Daily business and finance update 27th January 2023
UK car industry hits seven decade low
Good morning. A record number of people switched their bank account in the final three months of 2022 driven by cash incentives of up to £200. In total 376,107 switches made the move which is still a tiny proportion of the millions of current accounts in the UK with the average account relationship lasting 17 years.
Big Stories

UK car industry hits seven decade low
The number of cars made in the UK in 2022 was 775,000 - the fewest since 1956, according to figures released by the industry body yesterday. British car production has plunged over 40% since 2019 and every year since the Brexit vote in 2016. The pandemic disrupted global car parts supply chains with chip shortages especially acute and damaging to car manufacturing. But the UK has suffered a series of setbacks including factory closures and the recent demise of Britishvolt, the homegrown battery startup once badged as the key to the country's transition to electric cars.
US economy holds strong
New figures released yesterday showed that the American economy proved unexpectedly resilient in 2022. GDP grew by 2.9% in the final three months of the year, less than the 3.2% expansion over the previous quarter but better than the 2.6% expected by economists. There were concerns that decades-high inflation and rising interest rates could dampen consumer spending, the main driver of growth in the world’s largest economy, and lead to a recession. Although many economists still expect the country to fall into a mild recession later this year.
Asda cuts back
The UK’s third biggest supermarket unveiled restructuring plans that include cutting pay for 4,300 workers and slashing 300 roles. Asda wants to move some overnight restocking shifts to the daytime, putting some night shift manager roles at risk. It also plans to reduce opening times for in-store Post Office branches and to close seven of its in-store pharmacies. Asda says the changes will drive efficiency but plans are likely to face stiff opposition from unions. The news comes as grocers look for ways to retain profits amid rising inflation in food, energy and labour as well as competition from discounters like Aldi and Lidl.
Shell mulls UK retail exit
Yesterday the oil giant announced it’s considering leaving its retail business in the UK in the wake of "tough market conditions". Shell supplies 1.4m homes with energy and about 500,000 with broadband. Retail energy suppliers have struggled over the past year with soaring wholesale prices following the war in Ukraine with more than 30 providers collapsing since 2021. Conversely during that period Shell’s wholesale and business-to-business arms have profited from the rising energy prices helping the company post record profits. A final decision is expected in a few months and an exit could put 2,000 jobs at risk.
Elsewhere...
Expanding pound: Discount retailer Poundland has unveiled plans to open and relocate at least 50 new stores over the next nine months in a move set to create up to 800 jobs.
Drinks up: Guinness maker Diageo has beaten expectations with surging sales and boosted profits as consumers splashed out on higher-priced and premium tipples.
End of an era: Netflix will end free password sharing in UK within months.

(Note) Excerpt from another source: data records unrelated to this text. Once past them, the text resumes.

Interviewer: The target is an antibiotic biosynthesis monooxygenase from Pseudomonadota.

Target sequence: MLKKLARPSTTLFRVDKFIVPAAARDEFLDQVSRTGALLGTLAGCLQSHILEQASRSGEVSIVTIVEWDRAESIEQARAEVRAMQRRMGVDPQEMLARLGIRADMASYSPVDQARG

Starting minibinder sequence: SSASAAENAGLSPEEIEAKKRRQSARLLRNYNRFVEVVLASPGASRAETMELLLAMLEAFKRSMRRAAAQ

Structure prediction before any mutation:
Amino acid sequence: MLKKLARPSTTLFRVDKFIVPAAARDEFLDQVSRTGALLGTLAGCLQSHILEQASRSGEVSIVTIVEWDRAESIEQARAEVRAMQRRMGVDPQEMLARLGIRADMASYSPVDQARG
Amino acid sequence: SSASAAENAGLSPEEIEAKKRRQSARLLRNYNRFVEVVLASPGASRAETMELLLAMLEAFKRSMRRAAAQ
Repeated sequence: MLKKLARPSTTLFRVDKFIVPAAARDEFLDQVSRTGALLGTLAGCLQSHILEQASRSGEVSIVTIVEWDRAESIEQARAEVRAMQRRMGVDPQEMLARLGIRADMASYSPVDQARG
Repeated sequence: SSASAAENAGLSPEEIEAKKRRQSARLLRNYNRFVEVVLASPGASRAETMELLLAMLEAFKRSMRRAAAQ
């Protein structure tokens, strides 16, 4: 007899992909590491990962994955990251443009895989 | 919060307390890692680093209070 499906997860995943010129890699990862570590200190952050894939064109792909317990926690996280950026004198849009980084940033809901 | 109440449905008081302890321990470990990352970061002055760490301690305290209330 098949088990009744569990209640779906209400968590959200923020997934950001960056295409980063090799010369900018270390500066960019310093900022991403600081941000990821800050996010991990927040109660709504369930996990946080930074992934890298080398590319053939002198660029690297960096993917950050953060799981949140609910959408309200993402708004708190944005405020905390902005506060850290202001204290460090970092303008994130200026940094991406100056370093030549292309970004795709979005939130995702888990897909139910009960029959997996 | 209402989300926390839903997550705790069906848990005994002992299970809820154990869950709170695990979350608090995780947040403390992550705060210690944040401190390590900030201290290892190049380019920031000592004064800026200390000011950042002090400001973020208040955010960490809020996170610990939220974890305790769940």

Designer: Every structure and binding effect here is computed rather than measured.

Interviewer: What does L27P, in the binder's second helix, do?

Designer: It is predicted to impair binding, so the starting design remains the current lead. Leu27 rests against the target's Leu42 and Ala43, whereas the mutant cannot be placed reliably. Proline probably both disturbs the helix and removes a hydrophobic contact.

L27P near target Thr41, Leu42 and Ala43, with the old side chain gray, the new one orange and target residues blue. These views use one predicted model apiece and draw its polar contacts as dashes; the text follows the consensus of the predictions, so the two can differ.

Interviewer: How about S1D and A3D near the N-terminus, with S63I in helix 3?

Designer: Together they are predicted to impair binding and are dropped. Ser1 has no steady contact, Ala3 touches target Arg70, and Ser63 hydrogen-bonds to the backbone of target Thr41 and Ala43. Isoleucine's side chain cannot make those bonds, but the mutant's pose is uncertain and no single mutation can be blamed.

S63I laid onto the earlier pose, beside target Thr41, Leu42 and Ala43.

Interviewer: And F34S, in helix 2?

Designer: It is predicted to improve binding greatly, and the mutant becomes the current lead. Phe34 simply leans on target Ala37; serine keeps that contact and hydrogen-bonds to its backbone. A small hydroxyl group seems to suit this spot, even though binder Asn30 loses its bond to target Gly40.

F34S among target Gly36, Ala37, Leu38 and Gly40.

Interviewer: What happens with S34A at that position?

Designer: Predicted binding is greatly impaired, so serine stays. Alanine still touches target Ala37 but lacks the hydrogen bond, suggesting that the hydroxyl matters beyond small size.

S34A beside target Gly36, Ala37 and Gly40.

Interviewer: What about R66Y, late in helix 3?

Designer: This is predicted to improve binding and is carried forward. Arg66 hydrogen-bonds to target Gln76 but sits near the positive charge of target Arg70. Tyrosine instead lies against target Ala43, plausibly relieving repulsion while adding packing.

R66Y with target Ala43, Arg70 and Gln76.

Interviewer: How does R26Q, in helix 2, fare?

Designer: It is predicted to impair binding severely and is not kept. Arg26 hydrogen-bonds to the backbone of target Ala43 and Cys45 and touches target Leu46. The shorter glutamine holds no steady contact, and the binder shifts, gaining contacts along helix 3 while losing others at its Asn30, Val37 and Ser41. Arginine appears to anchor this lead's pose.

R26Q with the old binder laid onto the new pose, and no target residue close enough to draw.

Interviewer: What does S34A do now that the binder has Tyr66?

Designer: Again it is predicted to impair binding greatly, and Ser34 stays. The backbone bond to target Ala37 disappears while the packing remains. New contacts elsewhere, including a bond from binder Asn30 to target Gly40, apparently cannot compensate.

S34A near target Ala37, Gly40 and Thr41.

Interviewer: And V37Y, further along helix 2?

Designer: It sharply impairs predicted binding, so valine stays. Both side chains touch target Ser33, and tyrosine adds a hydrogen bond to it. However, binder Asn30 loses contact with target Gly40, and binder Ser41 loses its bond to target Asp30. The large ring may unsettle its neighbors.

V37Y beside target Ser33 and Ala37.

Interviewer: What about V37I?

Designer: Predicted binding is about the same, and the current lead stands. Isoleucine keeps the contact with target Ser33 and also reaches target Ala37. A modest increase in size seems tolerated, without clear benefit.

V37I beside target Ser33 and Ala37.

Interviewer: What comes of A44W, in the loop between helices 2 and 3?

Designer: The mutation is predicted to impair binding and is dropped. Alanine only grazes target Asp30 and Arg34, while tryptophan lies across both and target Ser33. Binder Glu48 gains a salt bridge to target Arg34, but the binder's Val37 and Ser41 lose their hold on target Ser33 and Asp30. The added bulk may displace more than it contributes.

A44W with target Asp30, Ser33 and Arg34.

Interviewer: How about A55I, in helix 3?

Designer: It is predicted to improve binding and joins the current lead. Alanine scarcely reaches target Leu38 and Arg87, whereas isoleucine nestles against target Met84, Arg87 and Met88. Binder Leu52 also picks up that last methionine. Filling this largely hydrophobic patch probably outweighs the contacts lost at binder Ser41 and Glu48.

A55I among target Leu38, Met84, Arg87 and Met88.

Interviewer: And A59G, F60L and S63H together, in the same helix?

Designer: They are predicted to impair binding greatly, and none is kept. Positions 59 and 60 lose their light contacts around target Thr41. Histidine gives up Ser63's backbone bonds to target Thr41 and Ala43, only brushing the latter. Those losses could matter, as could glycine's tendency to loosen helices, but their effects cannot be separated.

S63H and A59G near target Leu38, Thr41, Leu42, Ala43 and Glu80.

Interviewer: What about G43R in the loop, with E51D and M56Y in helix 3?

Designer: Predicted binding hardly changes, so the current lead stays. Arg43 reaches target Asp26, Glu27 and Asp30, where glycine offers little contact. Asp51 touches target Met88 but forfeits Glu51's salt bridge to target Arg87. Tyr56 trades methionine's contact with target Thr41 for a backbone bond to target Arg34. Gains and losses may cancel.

Jetting away: Package holiday firm Jet2 has raised its profit expectations amid soaring winter bookings.
Banking profits: TSB’s 5,700 staff and executives are to share a 10% bigger bonus pot this year, after rising interest rates pushed the bank’s annual profits to record highs.
Shutting up: Natwest will close a further 23 branches between April and June this year as the shuttering of its presence on Britain’s high streets picks up pace.
Counting losses: Collapsed crypto exchange FTX’s complete list of creditors was released. It includes Goldman Sachs, Google and Netflix, among thousands of other creditors.